[Start of Attachment]

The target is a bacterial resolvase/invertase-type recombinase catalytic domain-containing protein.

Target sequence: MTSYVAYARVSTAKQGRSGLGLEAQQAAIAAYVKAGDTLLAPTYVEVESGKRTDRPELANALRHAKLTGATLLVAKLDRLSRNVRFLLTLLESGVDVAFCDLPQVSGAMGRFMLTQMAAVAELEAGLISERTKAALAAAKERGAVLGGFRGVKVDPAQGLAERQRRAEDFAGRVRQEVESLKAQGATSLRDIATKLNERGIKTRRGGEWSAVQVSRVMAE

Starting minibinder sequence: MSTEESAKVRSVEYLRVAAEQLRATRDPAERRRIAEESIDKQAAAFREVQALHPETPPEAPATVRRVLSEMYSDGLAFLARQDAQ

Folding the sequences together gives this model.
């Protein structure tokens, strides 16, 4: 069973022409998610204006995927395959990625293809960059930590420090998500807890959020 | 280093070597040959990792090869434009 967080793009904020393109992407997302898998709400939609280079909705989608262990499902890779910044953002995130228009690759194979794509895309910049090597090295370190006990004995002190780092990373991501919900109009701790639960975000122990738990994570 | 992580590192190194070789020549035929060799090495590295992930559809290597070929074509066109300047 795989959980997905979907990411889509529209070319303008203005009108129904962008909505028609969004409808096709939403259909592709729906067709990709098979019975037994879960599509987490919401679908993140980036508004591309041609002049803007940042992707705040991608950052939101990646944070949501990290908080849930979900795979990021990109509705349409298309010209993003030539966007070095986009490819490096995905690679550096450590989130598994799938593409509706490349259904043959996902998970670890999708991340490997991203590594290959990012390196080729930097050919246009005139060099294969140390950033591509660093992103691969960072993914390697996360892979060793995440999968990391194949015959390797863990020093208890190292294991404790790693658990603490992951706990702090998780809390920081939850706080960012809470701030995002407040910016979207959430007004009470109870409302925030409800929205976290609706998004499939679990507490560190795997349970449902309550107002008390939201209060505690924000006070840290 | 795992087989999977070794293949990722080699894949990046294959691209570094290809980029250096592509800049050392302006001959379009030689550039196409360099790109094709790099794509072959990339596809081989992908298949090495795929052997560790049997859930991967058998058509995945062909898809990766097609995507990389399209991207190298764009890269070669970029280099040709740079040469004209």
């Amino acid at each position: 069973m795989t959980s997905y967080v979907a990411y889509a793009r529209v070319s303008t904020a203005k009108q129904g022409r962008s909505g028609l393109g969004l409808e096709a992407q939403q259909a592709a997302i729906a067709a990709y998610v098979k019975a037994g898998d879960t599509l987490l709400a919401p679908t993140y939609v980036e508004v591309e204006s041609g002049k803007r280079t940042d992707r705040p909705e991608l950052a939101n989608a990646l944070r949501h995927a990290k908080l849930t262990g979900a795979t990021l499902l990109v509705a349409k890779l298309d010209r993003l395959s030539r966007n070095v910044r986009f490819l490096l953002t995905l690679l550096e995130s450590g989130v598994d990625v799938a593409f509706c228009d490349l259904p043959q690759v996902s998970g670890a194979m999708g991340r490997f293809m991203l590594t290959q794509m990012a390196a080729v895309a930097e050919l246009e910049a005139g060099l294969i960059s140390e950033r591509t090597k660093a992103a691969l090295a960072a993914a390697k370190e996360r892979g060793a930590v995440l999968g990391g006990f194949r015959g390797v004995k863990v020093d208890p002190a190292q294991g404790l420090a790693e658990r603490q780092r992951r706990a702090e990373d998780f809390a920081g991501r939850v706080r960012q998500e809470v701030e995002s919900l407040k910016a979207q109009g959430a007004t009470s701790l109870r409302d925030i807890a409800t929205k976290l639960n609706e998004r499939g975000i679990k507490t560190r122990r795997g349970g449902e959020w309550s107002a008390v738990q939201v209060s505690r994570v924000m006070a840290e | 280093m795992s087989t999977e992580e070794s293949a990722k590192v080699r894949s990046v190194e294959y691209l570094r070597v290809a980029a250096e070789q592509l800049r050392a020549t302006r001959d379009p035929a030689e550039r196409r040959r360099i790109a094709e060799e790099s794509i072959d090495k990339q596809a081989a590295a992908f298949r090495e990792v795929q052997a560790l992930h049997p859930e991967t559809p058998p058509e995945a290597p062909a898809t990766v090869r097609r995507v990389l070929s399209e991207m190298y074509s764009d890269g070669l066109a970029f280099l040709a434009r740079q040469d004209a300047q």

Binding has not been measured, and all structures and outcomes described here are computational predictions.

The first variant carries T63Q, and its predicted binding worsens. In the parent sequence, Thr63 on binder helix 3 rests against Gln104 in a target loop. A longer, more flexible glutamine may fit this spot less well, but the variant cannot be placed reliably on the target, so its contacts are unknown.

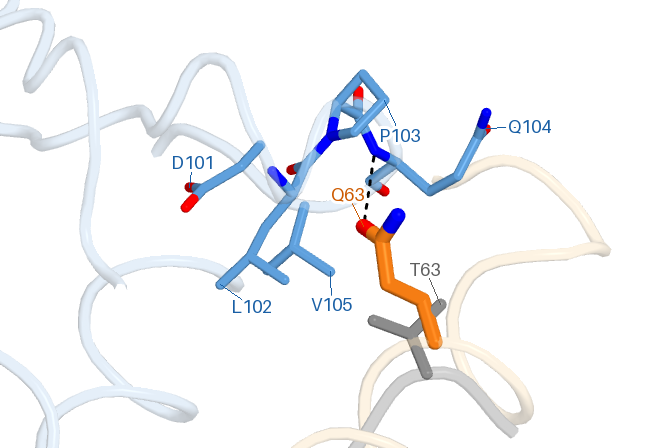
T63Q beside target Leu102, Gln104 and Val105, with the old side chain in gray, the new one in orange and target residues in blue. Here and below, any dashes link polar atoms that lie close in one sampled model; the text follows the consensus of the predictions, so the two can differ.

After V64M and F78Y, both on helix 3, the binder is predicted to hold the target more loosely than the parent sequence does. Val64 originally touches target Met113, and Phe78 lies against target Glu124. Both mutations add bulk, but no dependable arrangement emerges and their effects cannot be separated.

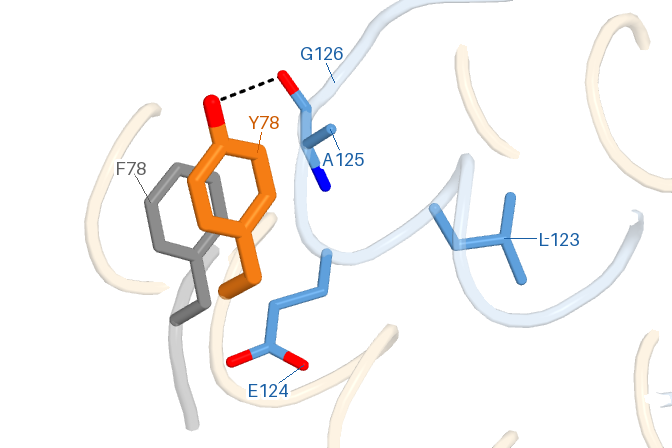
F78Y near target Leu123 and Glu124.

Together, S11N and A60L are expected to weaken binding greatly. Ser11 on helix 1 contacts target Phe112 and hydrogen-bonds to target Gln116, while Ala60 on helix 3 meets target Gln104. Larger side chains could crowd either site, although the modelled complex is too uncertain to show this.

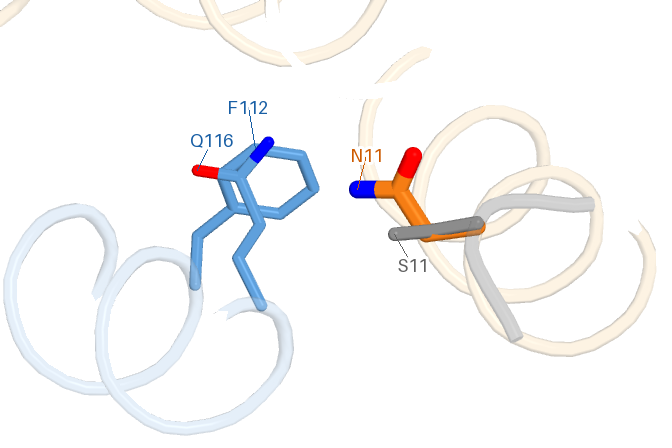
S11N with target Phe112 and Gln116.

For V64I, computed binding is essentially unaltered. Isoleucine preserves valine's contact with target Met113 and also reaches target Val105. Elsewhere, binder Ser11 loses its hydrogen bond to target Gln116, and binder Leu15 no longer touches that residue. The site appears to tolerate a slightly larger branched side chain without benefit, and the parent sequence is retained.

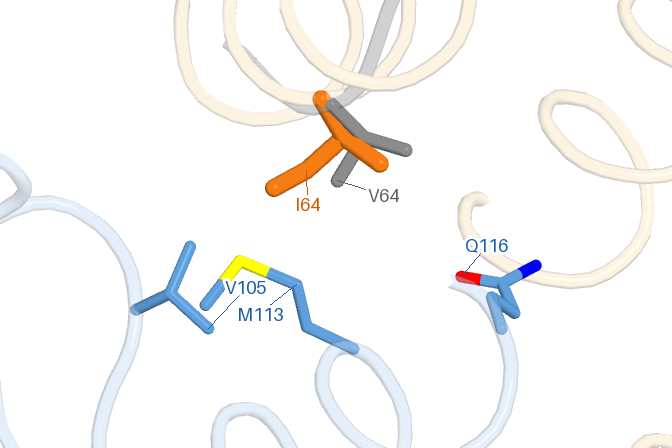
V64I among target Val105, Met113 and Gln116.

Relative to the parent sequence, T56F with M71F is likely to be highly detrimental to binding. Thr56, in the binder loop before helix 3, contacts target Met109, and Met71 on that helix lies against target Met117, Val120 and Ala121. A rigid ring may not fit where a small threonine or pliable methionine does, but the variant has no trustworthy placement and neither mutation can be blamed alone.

[End of Attachment]

**Aim of the task**
Everything from the line above that contains "For V64I, computed" down to the line that contains "V64I among target Val105, Met113 and Gln116." must be reproduced exactly, both ends included. Omit the pictures.

**Answer area**
For V64I, computed binding is essentially unaltered. Isoleucine preserves valine's contact with target Met113 and also reaches target Val105. Elsewhere, binder Ser11 loses its hydrogen bond to target Gln116, and binder Leu15 no longer touches that residue. The site appears to tolerate a slightly larger branched side chain without benefit, and the parent sequence is retained.

V64I among target Val105, Met113 and Gln116.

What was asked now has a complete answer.